**Work item:** Please restate the records that follow word for word, omitting any images.

(Data records)

******************************

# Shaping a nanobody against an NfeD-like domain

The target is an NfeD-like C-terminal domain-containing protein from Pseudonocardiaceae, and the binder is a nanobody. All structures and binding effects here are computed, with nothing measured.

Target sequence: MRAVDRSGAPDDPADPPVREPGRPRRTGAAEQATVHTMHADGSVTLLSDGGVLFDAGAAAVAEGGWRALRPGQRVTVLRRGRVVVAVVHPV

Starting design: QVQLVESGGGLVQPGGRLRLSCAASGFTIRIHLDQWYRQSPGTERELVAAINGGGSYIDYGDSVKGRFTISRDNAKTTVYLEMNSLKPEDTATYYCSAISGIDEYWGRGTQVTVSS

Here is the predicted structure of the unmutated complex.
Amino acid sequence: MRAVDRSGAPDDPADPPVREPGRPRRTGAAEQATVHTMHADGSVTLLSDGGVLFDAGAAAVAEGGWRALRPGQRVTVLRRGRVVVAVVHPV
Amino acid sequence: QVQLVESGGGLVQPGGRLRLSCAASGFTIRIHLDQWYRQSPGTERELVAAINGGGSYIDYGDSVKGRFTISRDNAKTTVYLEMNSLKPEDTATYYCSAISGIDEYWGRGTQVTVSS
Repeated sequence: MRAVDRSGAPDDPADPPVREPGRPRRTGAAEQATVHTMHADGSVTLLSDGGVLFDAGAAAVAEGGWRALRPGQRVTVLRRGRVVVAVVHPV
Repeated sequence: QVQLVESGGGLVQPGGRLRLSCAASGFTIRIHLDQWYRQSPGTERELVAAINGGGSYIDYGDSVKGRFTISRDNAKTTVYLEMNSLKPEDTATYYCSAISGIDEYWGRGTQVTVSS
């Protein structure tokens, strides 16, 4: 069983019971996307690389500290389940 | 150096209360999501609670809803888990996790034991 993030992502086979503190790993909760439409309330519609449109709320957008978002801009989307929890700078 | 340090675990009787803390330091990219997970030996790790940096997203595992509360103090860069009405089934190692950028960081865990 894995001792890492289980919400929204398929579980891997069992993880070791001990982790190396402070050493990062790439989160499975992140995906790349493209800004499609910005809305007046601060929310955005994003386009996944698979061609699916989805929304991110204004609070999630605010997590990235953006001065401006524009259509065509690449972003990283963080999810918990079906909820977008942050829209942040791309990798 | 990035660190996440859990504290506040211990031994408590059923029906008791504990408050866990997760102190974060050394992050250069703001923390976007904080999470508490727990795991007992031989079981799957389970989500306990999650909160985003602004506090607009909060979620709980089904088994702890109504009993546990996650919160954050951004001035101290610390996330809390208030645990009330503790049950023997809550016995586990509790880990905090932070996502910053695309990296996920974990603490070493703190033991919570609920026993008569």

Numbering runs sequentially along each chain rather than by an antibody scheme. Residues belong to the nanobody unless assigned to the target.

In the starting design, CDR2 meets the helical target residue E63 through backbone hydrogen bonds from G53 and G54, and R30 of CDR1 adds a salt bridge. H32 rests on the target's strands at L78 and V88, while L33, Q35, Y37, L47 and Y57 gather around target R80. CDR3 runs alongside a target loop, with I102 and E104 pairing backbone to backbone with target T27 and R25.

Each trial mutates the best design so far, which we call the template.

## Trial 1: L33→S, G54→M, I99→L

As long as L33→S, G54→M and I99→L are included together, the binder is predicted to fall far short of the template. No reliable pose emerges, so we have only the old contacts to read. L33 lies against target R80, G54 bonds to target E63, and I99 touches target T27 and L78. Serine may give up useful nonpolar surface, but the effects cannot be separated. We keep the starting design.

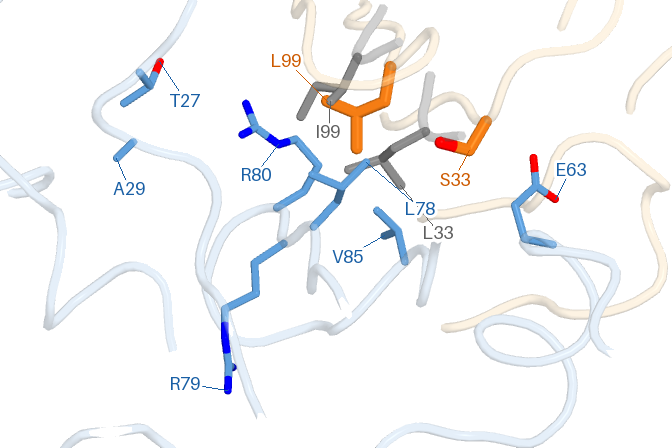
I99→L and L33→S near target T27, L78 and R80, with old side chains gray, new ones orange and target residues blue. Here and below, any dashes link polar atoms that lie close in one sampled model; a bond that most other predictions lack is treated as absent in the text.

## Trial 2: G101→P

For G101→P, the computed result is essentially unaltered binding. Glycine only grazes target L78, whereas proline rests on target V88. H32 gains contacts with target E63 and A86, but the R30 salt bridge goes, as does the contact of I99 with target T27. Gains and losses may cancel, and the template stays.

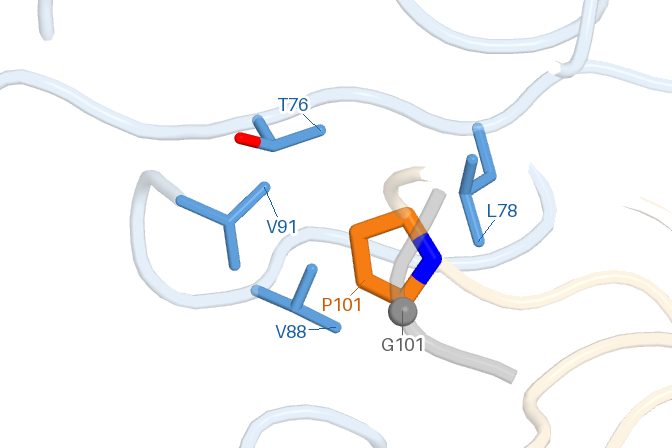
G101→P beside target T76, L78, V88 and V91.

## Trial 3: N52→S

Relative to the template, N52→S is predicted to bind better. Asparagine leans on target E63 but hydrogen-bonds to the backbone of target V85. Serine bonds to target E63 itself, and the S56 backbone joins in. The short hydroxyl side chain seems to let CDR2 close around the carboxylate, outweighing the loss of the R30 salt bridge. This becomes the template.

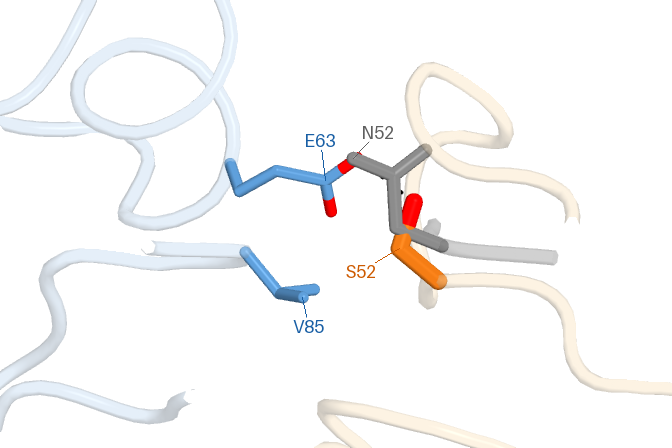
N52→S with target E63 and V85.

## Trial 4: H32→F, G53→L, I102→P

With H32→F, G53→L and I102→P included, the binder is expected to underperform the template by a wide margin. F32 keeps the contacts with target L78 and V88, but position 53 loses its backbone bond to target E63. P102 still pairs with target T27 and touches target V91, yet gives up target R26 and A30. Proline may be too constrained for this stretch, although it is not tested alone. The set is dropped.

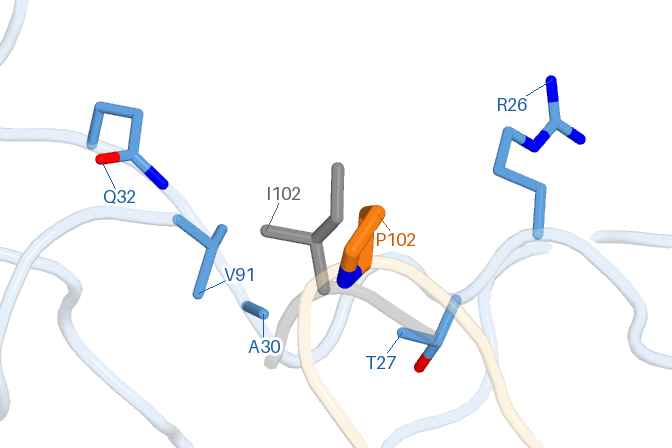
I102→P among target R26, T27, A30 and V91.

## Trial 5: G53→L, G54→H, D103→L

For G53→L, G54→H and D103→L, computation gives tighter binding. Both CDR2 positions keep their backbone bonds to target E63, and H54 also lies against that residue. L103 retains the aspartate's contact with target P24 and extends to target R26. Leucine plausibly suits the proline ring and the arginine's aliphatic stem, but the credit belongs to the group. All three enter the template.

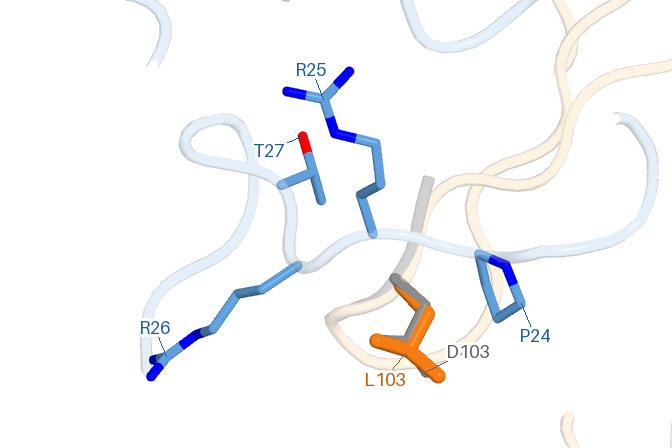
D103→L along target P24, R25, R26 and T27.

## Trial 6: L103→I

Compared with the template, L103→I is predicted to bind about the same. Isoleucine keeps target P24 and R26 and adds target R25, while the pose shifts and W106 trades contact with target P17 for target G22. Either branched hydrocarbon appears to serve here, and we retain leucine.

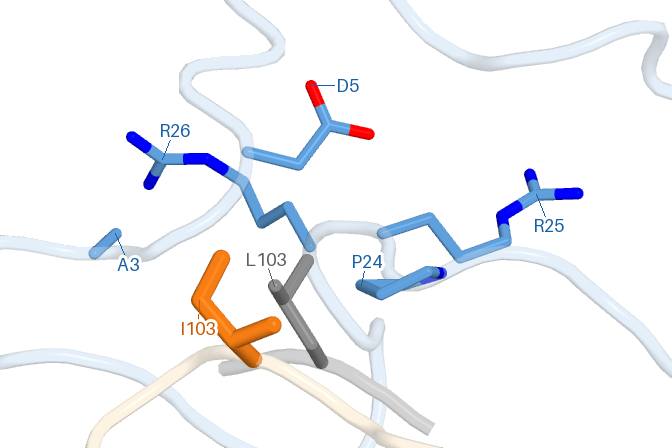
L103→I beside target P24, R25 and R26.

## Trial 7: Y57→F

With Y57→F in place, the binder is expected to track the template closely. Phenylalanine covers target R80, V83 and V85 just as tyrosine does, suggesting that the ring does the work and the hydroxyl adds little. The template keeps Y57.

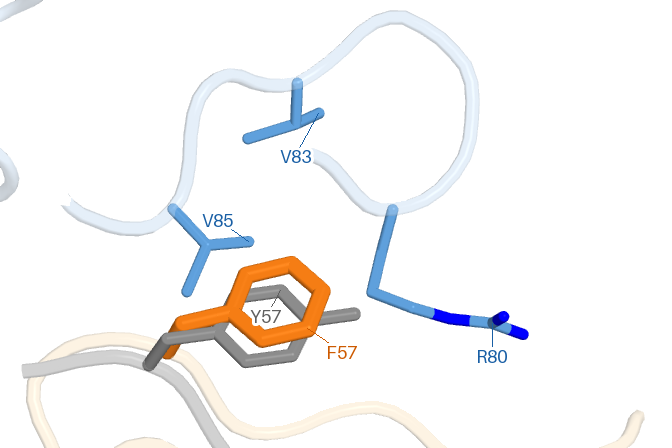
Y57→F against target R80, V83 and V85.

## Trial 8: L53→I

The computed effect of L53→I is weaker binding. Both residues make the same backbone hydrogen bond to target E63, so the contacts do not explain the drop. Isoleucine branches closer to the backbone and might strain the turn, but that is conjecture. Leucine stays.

******************************

**Problem solution:**
# Shaping a nanobody against an NfeD-like domain

The target is an NfeD-like C-terminal domain-containing protein from Pseudonocardiaceae, and the binder is a nanobody. All structures and binding effects here are computed, with nothing measured.

Target sequence: MRAVDRSGAPDDPADPPVREPGRPRRTGAAEQATVHTMHADGSVTLLSDGGVLFDAGAAAVAEGGWRALRPGQRVTVLRRGRVVVAVVHPV

Starting design: QVQLVESGGGLVQPGGRLRLSCAASGFTIRIHLDQWYRQSPGTERELVAAINGGGSYIDYGDSVKGRFTISRDNAKTTVYLEMNSLKPEDTATYYCSAISGIDEYWGRGTQVTVSS

Here is the predicted structure of the unmutated complex.
Amino acid sequence: MRAVDRSGAPDDPADPPVREPGRPRRTGAAEQATVHTMHADGSVTLLSDGGVLFDAGAAAVAEGGWRALRPGQRVTVLRRGRVVVAVVHPV
Amino acid sequence: QVQLVESGGGLVQPGGRLRLSCAASGFTIRIHLDQWYRQSPGTERELVAAINGGGSYIDYGDSVKGRFTISRDNAKTTVYLEMNSLKPEDTATYYCSAISGIDEYWGRGTQVTVSS
Repeated sequence: MRAVDRSGAPDDPADPPVREPGRPRRTGAAEQATVHTMHADGSVTLLSDGGVLFDAGAAAVAEGGWRALRPGQRVTVLRRGRVVVAVVHPV
Repeated sequence: QVQLVESGGGLVQPGGRLRLSCAASGFTIRIHLDQWYRQSPGTERELVAAINGGGSYIDYGDSVKGRFTISRDNAKTTVYLEMNSLKPEDTATYYCSAISGIDEYWGRGTQVTVSS
């Protein structure tokens, strides 16, 4: 069983019971996307690389500290389940 | 150096209360999501609670809803888990996790034991 993030992502086979503190790993909760439409309330519609449109709320957008978002801009989307929890700078 | 340090675990009787803390330091990219997970030996790790940096997203595992509360103090860069009405089934190692950028960081865990 894995001792890492289980919400929204398929579980891997069992993880070791001990982790190396402070050493990062790439989160499975992140995906790349493209800004499609910005809305007046601060929310955005994003386009996944698979061609699916989805929304991110204004609070999630605010997590990235953006001065401006524009259509065509690449972003990283963080999810918990079906909820977008942050829209942040791309990798 | 990035660190996440859990504290506040211990031994408590059923029906008791504990408050866990997760102190974060050394992050250069703001923390976007904080999470508490727990795991007992031989079981799957389970989500306990999650909160985003602004506090607009909060979620709980089904088994702890109504009993546990996650919160954050951004001035101290610390996330809390208030645990009330503790049950023997809550016995586990509790880990905090932070996502910053695309990296996920974990603490070493703190033991919570609920026993008569």

Numbering runs sequentially along each chain rather than by an antibody scheme. Residues belong to the nanobody unless assigned to the target.

In the starting design, CDR2 meets the helical target residue E63 through backbone hydrogen bonds from G53 and G54, and R30 of CDR1 adds a salt bridge. H32 rests on the target's strands at L78 and V88, while L33, Q35, Y37, L47 and Y57 gather around target R80. CDR3 runs alongside a target loop, with I102 and E104 pairing backbone to backbone with target T27 and R25.

Each trial mutates the best design so far, which we call the template.

## Trial 1: L33→S, G54→M, I99→L

As long as L33→S, G54→M and I99→L are included together, the binder is predicted to fall far short of the template. No reliable pose emerges, so we have only the old contacts to read. L33 lies against target R80, G54 bonds to target E63, and I99 touches target T27 and L78. Serine may give up useful nonpolar surface, but the effects cannot be separated. We keep the starting design.

I99→L and L33→S near target T27, L78 and R80, with old side chains gray, new ones orange and target residues blue. Here and below, any dashes link polar atoms that lie close in one sampled model; a bond that most other predictions lack is treated as absent in the text.

## Trial 2: G101→P

For G101→P, the computed result is essentially unaltered binding. Glycine only grazes target L78, whereas proline rests on target V88. H32 gains contacts with target E63 and A86, but the R30 salt bridge goes, as does the contact of I99 with target T27. Gains and losses may cancel, and the template stays.

G101→P beside target T76, L78, V88 and V91.

## Trial 3: N52→S

Relative to the template, N52→S is predicted to bind better. Asparagine leans on target E63 but hydrogen-bonds to the backbone of target V85. Serine bonds to target E63 itself, and the S56 backbone joins in. The short hydroxyl side chain seems to let CDR2 close around the carboxylate, outweighing the loss of the R30 salt bridge. This becomes the template.

N52→S with target E63 and V85.

## Trial 4: H32→F, G53→L, I102→P

With H32→F, G53→L and I102→P included, the binder is expected to underperform the template by a wide margin. F32 keeps the contacts with target L78 and V88, but position 53 loses its backbone bond to target E63. P102 still pairs with target T27 and touches target V91, yet gives up target R26 and A30. Proline may be too constrained for this stretch, although it is not tested alone. The set is dropped.

I102→P among target R26, T27, A30 and V91.

## Trial 5: G53→L, G54→H, D103→L

For G53→L, G54→H and D103→L, computation gives tighter binding. Both CDR2 positions keep their backbone bonds to target E63, and H54 also lies against that residue. L103 retains the aspartate's contact with target P24 and extends to target R26. Leucine plausibly suits the proline ring and the arginine's aliphatic stem, but the credit belongs to the group. All three enter the template.

D103→L along target P24, R25, R26 and T27.

## Trial 6: L103→I

Compared with the template, L103→I is predicted to bind about the same. Isoleucine keeps target P24 and R26 and adds target R25, while the pose shifts and W106 trades contact with target P17 for target G22. Either branched hydrocarbon appears to serve here, and we retain leucine.

L103→I beside target P24, R25 and R26.

## Trial 7: Y57→F

With Y57→F in place, the binder is expected to track the template closely. Phenylalanine covers target R80, V83 and V85 just as tyrosine does, suggesting that the ring does the work and the hydroxyl adds little. The template keeps Y57.

Y57→F against target R80, V83 and V85.

## Trial 8: L53→I

The computed effect of L53→I is weaker binding. Both residues make the same backbone hydrogen bond to target E63, so the contacts do not explain the drop. Isoleucine branches closer to the backbone and might strain the turn, but that is conjecture. Leucine stays.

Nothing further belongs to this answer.